Mutations in FUS/TLS (fused in sarcoma/translated in liposarcoma) cause an inheritable form of amyotrophic lateral sclerosis (ALS6). In contrast to FUS(WT), which is concentrated in the nucleus, these mutants are abnormally distributed in the cytoplasm where they form inclusions and associate with stress granules. The data reported herein demonstrate the importance of protein arginine methylation in nuclear-cytoplasmic shuttling of FUS and abnormalities of ALS-causing mutants. Depletion of protein arginine methyltransferase 1 (PRMT1; the enzyme that methylates FUS) in mouse embryonic fibroblasts by gene knockout, or in human HEK293 cells by siRNA knockdown, diminished the ability of ALS-linked FUS mutants to localize to the cytoplasm and form inclusions. To examine properties of FUS mutants in the context of neurons vulnerable to the disease, FUS(WT) and ALS-linked FUS mutants were expressed in motor neurons of dissociated murine spinal cord cultures. In motor neurons, shRNA-mediated PRMT1 knockdown concomitant with the expression of FUS actually accentuated the shift in distribution of ALS-linked FUS mutants from the nucleus to the cytoplasm. However, when PRMT1 was inhibited prior to expression of ALS-linked FUS mutants, by pretreatment with a global methyltransferase inhibitor, ALS-linked FUS mutants were sequestered in the nucleus and cytoplasmic inclusions were reduced, as in the cell lines. Mitochondria were significantly shorter in neurons with cytoplasmic ALS-linked FUS mutants, a factor that could contribute to toxicity. We propose that arginine methylation by PRMT1 participates in the nuclear-cytoplasmic shuttling of FUS, particularly of ALS6-associated mutants, and thus contributes to the toxic gain of function conferred by these disease-causing mutations.

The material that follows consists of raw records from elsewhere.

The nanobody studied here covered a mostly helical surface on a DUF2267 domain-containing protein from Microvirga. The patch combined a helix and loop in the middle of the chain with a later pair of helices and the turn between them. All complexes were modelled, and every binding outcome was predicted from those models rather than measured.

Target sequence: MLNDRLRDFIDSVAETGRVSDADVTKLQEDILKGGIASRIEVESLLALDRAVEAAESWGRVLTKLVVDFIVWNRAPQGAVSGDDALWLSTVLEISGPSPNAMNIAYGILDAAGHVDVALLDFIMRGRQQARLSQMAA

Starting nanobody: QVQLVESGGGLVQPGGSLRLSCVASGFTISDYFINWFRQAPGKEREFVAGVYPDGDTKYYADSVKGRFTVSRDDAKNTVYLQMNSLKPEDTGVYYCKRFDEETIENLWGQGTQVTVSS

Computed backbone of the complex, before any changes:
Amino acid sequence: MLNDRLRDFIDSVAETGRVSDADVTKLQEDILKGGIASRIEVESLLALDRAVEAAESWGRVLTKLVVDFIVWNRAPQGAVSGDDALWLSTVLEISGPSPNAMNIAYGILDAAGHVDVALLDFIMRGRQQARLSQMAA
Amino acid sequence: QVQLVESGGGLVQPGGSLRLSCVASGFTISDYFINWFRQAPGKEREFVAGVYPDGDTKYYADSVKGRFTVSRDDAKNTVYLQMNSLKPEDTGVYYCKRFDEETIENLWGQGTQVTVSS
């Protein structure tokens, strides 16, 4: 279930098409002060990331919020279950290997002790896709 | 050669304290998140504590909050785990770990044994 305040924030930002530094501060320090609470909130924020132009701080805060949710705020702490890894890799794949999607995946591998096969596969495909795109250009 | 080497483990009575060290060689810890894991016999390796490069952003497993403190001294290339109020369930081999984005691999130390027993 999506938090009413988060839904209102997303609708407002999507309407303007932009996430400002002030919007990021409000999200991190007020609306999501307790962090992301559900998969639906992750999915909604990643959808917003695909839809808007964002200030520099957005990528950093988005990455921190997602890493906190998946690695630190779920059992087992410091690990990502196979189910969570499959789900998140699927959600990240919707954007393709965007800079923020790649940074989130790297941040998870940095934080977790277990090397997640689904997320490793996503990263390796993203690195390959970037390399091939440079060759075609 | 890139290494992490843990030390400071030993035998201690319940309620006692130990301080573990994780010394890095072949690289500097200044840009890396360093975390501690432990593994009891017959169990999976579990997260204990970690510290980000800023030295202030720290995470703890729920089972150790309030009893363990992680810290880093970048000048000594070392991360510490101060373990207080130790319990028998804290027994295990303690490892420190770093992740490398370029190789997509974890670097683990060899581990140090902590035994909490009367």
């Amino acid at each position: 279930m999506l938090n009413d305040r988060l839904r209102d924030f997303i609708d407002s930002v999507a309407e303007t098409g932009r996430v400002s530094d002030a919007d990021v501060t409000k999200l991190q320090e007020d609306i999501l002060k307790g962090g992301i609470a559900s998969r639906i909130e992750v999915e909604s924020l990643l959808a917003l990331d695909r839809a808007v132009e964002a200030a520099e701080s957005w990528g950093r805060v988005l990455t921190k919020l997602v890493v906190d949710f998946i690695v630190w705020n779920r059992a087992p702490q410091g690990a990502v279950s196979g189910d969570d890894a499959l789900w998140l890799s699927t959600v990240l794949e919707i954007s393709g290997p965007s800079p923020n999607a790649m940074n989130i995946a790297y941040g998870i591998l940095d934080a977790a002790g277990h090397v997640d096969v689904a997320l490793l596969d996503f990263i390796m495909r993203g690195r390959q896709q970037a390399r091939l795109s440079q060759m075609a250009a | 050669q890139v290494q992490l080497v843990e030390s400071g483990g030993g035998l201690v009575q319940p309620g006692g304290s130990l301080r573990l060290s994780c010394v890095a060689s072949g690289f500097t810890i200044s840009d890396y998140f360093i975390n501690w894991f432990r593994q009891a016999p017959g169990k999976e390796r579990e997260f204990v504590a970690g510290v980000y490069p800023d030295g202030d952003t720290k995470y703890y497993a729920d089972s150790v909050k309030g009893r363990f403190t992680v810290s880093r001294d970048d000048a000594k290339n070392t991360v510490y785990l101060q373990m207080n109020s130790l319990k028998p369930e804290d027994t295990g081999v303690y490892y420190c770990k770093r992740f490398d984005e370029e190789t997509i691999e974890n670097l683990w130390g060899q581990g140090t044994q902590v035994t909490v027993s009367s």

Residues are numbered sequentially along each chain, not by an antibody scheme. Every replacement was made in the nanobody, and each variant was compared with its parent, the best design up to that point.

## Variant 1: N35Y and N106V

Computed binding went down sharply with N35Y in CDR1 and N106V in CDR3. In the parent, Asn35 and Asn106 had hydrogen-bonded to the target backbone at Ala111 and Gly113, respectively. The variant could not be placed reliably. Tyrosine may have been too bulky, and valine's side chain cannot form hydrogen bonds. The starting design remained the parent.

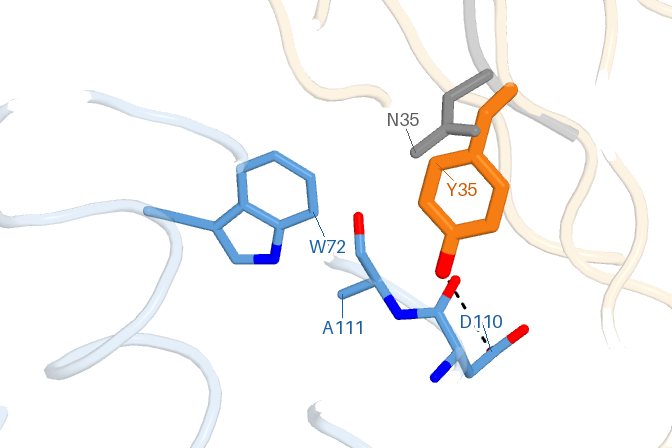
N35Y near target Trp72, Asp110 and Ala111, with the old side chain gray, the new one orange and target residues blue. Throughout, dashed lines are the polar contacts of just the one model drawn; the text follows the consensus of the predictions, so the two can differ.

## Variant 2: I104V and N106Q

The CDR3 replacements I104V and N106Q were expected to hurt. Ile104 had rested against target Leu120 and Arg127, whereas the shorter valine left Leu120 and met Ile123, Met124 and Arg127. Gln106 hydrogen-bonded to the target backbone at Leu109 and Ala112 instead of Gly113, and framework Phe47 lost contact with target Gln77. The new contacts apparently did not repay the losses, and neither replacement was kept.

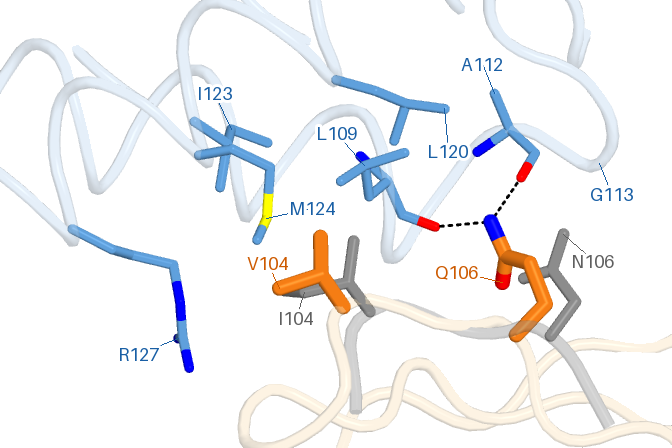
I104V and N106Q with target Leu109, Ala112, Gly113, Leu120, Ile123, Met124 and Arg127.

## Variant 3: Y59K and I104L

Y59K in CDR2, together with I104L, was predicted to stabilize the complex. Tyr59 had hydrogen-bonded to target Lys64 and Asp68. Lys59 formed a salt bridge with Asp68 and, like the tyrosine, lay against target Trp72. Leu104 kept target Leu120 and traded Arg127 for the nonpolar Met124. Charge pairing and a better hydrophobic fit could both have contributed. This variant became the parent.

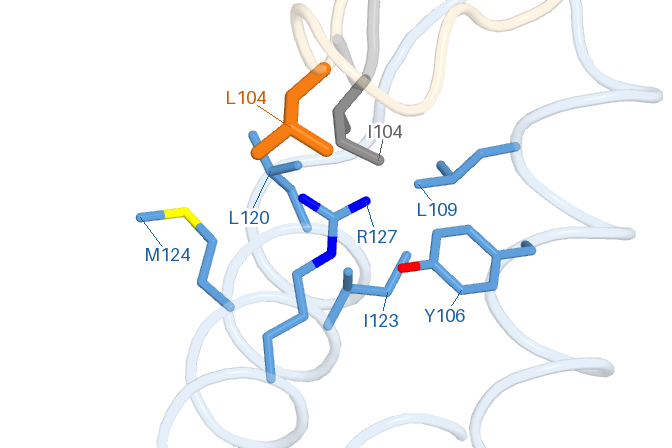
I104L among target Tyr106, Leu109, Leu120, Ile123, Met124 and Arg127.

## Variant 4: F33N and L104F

Molecular determinants and genetic modifiers of aggregation and toxicity for the ALS disease protein FUS/TLS.

TDP-43 and FUS are RNA-binding proteins that form cytoplasmic inclusions in some forms of amyotrophic lateral sclerosis (ALS) and frontotemporal lobar degeneration (FTLD). Moreover, mutations in TDP-43 and FUS are linked to ALS and FTLD. However, it is unknown whether TDP-43 and FUS aggregate and cause toxicity by similar mechanisms. Here, we exploit a yeast model and purified FUS to elucidate mechanisms of FUS aggregation and toxicity. Like TDP-43, FUS must aggregate in the cytoplasm and bind RNA to confer toxicity in yeast. These cytoplasmic FUS aggregates partition to stress granule compartments just as they do in ALS patients. Importantly, in isolation, FUS spontaneously forms pore-like oligomers and filamentous structures reminiscent of FUS inclusions in ALS patients. FUS aggregation and toxicity requires a prion-like domain, but unlike TDP-43, additional determinants within a RGG domain are critical for FUS aggregation and toxicity. In further distinction to TDP-43, ALS-linked FUS mutations do not promote aggregation. Finally, genome-wide screens uncovered stress granule assembly and RNA metabolism genes that modify FUS toxicity but not TDP-43 toxicity. Our findings suggest that TDP-43 and FUS, though similar RNA-binding proteins, aggregate and confer disease phenotypes via distinct mechanisms. These differences will likely have important therapeutic implications.